Exercise: Report each line of the data that includes the word "substitution".

= Beginning of Section =

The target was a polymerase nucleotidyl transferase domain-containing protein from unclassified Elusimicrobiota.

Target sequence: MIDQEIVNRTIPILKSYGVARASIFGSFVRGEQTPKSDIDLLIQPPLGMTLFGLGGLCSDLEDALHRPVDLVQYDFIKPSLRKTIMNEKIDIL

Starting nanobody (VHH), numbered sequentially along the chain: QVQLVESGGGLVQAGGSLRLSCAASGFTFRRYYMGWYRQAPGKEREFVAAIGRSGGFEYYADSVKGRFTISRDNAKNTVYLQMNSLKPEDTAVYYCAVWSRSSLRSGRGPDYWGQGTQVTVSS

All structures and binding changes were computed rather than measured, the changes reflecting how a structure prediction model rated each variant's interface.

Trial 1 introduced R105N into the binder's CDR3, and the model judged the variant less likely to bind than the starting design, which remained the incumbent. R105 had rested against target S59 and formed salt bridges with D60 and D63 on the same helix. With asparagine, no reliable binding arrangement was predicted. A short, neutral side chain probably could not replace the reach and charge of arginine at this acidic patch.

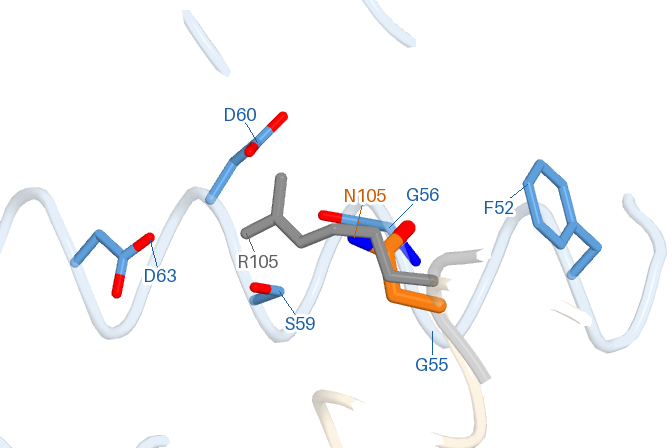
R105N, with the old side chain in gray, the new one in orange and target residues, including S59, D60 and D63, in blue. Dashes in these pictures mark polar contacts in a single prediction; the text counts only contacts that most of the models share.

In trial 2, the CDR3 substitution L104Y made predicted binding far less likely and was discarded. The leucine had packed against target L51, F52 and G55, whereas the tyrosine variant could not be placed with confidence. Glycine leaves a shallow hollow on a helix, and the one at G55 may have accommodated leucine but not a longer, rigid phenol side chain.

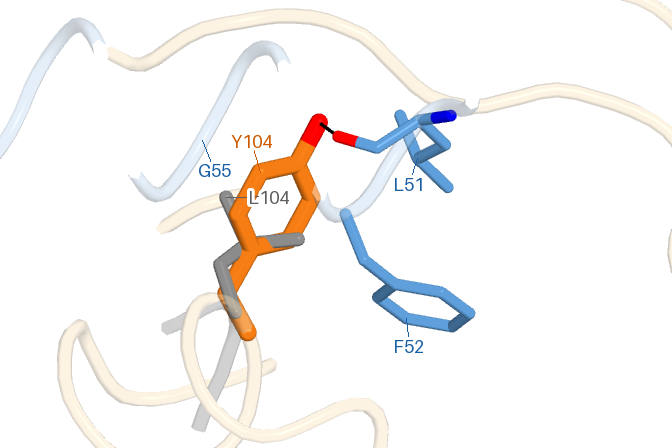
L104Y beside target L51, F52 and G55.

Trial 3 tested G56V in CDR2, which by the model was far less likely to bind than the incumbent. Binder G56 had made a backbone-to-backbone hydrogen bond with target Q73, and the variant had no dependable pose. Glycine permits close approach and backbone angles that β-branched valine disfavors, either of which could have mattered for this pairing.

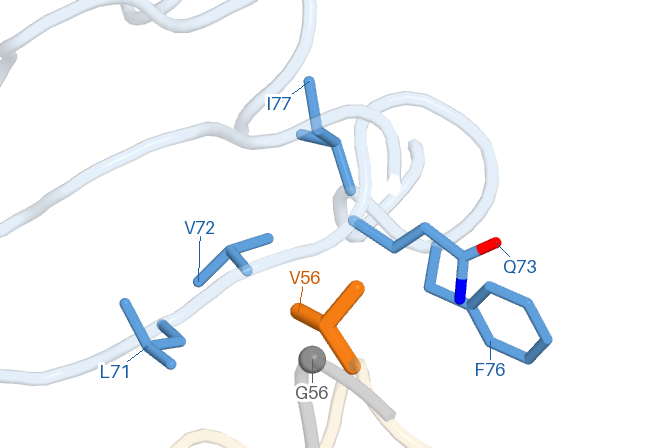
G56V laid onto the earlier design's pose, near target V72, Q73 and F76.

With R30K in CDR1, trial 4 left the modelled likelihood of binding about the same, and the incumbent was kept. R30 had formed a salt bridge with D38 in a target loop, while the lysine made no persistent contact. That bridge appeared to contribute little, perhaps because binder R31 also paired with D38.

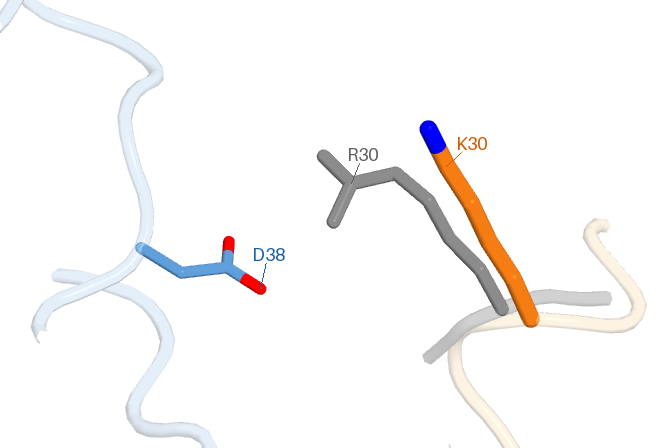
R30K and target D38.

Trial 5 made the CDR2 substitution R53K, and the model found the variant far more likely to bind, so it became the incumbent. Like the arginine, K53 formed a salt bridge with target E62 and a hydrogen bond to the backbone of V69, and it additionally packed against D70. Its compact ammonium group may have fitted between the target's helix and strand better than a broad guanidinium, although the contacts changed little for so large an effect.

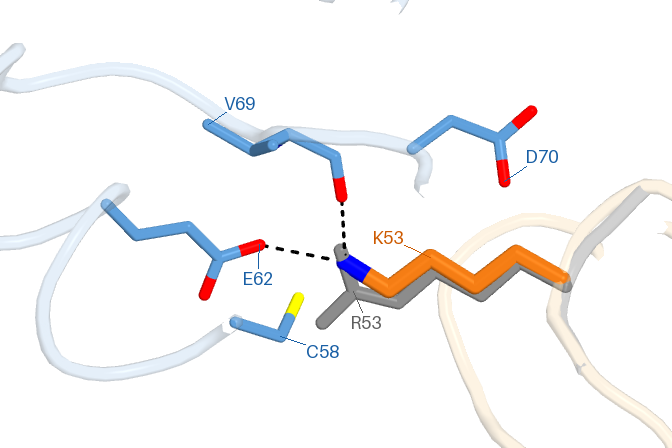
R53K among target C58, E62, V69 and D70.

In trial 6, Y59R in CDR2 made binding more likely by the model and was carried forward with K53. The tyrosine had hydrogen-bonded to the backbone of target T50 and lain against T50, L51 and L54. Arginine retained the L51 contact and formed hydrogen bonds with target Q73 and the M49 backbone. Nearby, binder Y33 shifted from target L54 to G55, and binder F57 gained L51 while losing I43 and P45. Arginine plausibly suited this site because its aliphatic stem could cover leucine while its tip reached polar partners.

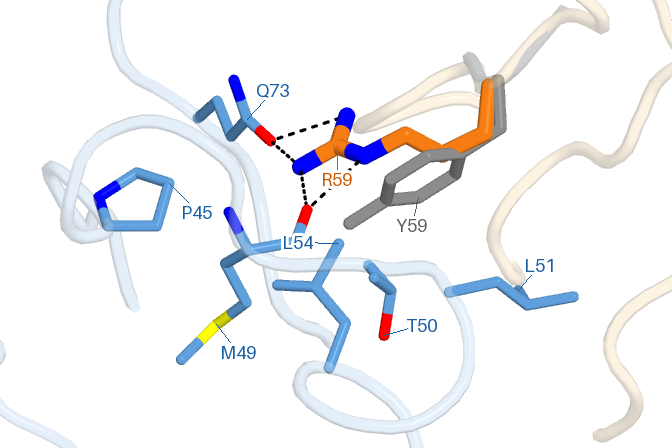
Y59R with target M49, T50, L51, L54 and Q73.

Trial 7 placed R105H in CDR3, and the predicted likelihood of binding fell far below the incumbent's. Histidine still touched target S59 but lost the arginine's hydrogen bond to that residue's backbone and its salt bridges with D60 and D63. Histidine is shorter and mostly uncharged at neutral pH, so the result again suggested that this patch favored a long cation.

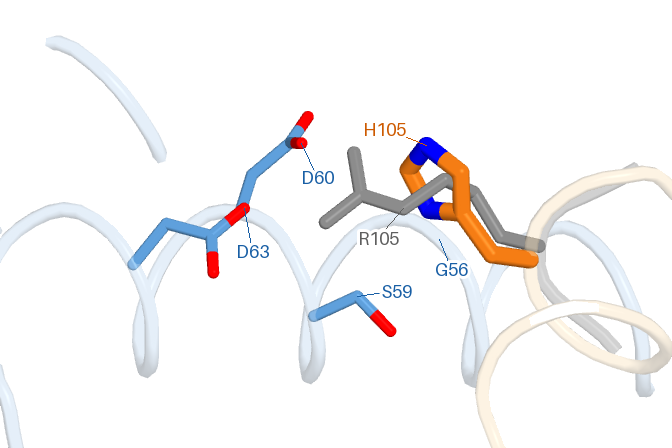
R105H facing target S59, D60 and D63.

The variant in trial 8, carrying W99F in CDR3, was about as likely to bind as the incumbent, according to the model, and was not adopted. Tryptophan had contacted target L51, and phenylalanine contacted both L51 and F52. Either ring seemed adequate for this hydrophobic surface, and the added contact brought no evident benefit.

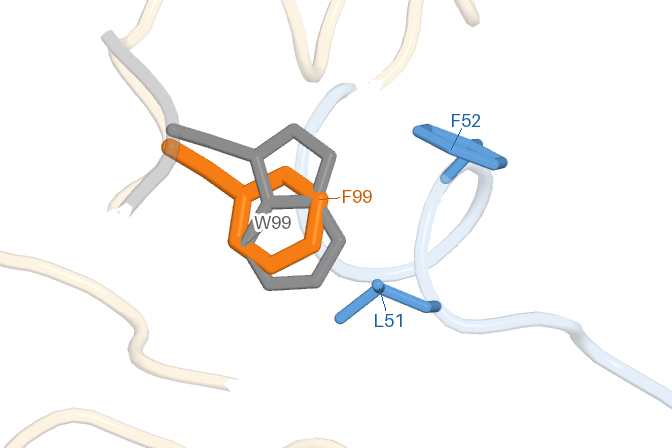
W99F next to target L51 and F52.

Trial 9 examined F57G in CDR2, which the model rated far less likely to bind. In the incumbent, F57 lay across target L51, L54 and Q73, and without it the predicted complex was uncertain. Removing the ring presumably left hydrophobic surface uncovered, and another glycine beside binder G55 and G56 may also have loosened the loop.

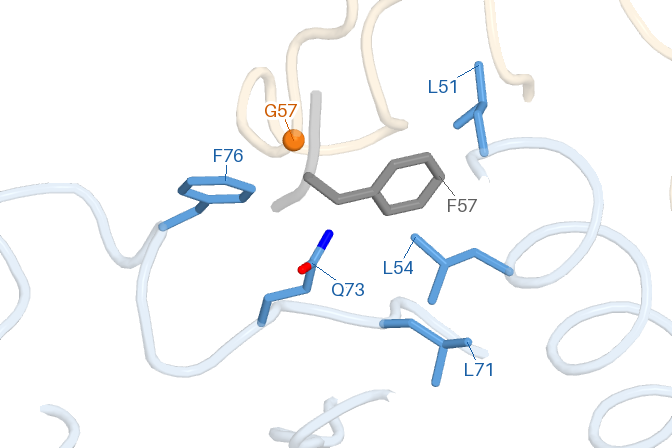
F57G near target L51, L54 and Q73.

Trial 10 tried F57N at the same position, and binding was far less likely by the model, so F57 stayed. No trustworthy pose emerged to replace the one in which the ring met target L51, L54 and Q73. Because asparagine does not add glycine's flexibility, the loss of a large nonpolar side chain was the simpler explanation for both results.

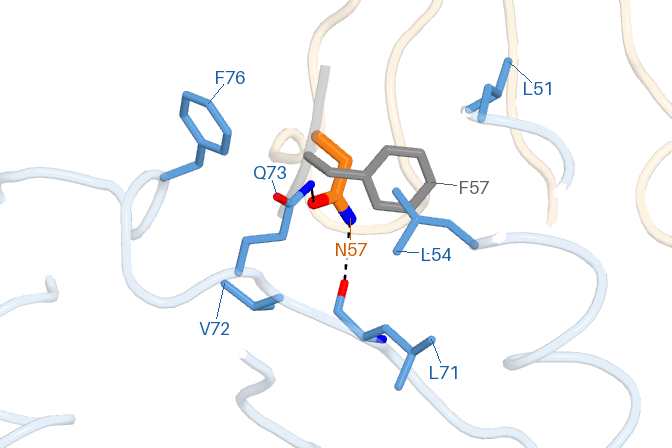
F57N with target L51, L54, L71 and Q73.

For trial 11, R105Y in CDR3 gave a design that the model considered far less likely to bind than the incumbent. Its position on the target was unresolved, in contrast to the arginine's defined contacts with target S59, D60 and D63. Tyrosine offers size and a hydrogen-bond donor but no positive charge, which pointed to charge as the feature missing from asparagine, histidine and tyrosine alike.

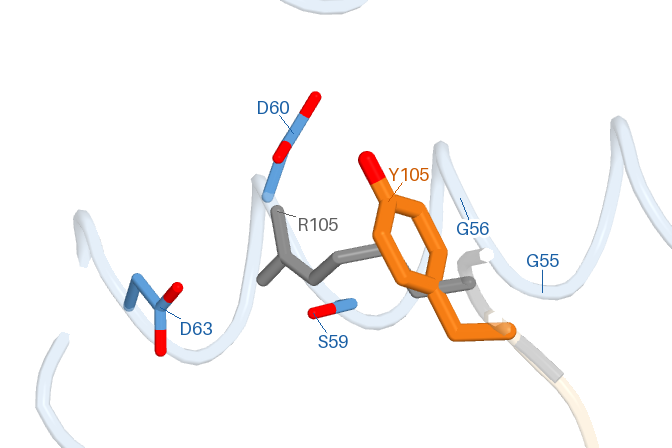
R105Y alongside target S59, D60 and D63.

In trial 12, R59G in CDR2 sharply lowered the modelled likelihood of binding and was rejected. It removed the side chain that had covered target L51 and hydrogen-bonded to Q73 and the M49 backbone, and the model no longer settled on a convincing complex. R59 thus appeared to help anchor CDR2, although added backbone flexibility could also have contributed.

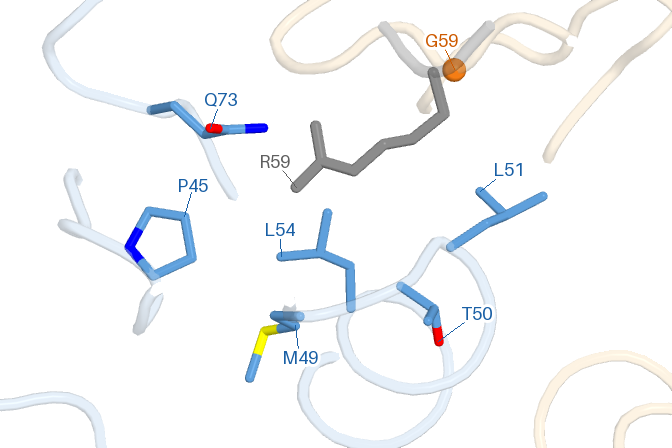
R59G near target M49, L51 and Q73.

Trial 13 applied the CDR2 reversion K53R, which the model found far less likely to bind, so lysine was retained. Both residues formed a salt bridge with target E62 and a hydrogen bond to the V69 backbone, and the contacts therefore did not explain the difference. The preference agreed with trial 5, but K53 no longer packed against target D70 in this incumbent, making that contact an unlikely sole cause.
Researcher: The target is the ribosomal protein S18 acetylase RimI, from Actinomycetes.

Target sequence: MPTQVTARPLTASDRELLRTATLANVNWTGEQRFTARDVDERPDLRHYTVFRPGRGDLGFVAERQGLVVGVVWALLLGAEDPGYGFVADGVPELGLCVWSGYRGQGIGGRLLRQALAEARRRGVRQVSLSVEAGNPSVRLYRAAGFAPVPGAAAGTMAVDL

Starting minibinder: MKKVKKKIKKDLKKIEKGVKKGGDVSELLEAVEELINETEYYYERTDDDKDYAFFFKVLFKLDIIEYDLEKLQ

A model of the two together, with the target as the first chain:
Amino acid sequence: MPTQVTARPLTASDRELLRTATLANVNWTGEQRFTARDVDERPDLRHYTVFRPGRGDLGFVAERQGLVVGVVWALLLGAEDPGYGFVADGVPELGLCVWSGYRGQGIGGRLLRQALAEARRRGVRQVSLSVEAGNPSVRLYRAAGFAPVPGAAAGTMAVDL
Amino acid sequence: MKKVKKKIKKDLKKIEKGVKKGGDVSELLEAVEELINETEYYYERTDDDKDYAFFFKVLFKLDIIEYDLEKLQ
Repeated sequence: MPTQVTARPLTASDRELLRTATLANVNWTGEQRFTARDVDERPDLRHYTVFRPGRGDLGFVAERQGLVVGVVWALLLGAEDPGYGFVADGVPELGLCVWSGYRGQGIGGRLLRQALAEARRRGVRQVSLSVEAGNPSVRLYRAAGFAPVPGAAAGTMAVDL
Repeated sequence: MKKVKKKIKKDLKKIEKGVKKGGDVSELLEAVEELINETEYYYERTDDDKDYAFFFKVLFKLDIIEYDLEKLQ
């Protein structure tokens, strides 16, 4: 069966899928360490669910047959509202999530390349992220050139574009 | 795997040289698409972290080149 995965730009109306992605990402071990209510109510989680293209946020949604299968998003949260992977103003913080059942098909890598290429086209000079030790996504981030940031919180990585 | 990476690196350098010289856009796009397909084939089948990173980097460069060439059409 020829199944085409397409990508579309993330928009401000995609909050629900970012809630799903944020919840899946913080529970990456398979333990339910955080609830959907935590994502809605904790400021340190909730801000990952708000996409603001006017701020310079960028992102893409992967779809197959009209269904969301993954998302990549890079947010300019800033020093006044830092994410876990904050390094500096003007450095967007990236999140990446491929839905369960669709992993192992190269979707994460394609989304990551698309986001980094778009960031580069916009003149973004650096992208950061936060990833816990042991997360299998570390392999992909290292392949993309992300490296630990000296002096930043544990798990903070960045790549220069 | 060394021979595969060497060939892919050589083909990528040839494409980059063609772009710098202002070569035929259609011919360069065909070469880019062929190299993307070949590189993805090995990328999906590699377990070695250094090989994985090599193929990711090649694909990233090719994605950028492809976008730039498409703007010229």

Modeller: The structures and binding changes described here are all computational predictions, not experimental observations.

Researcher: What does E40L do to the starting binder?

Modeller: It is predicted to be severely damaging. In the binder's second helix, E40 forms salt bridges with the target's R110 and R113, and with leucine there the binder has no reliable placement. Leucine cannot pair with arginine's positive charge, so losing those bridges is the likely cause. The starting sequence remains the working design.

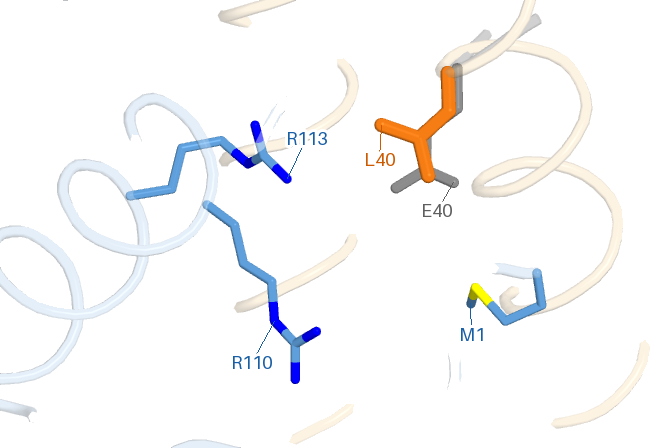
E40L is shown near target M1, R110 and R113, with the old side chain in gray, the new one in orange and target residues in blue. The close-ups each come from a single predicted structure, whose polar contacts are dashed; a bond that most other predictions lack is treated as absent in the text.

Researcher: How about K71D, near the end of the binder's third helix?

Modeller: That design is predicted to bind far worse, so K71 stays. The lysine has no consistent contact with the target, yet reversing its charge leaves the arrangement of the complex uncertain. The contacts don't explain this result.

= End of Section =

Answer box:
In trial 2, the CDR3 substitution L104Y made predicted binding far less likely and was discarded. The leucine had packed against target L51, F52 and G55, whereas the tyrosine variant could not be placed with confidence. Glycine leaves a shallow hollow on a helix, and the one at G55 may have accommodated leucine but not a longer, rigid phenol side chain.
Trial 5 made the CDR2 substitution R53K, and the model found the variant far more likely to bind, so it became the incumbent. Like the arginine, K53 formed a salt bridge with target E62 and a hydrogen bond to the backbone of V69, and it additionally packed against D70. Its compact ammonium group may have fitted between the target's helix and strand better than a broad guanidinium, although the contacts changed little for so large an effect.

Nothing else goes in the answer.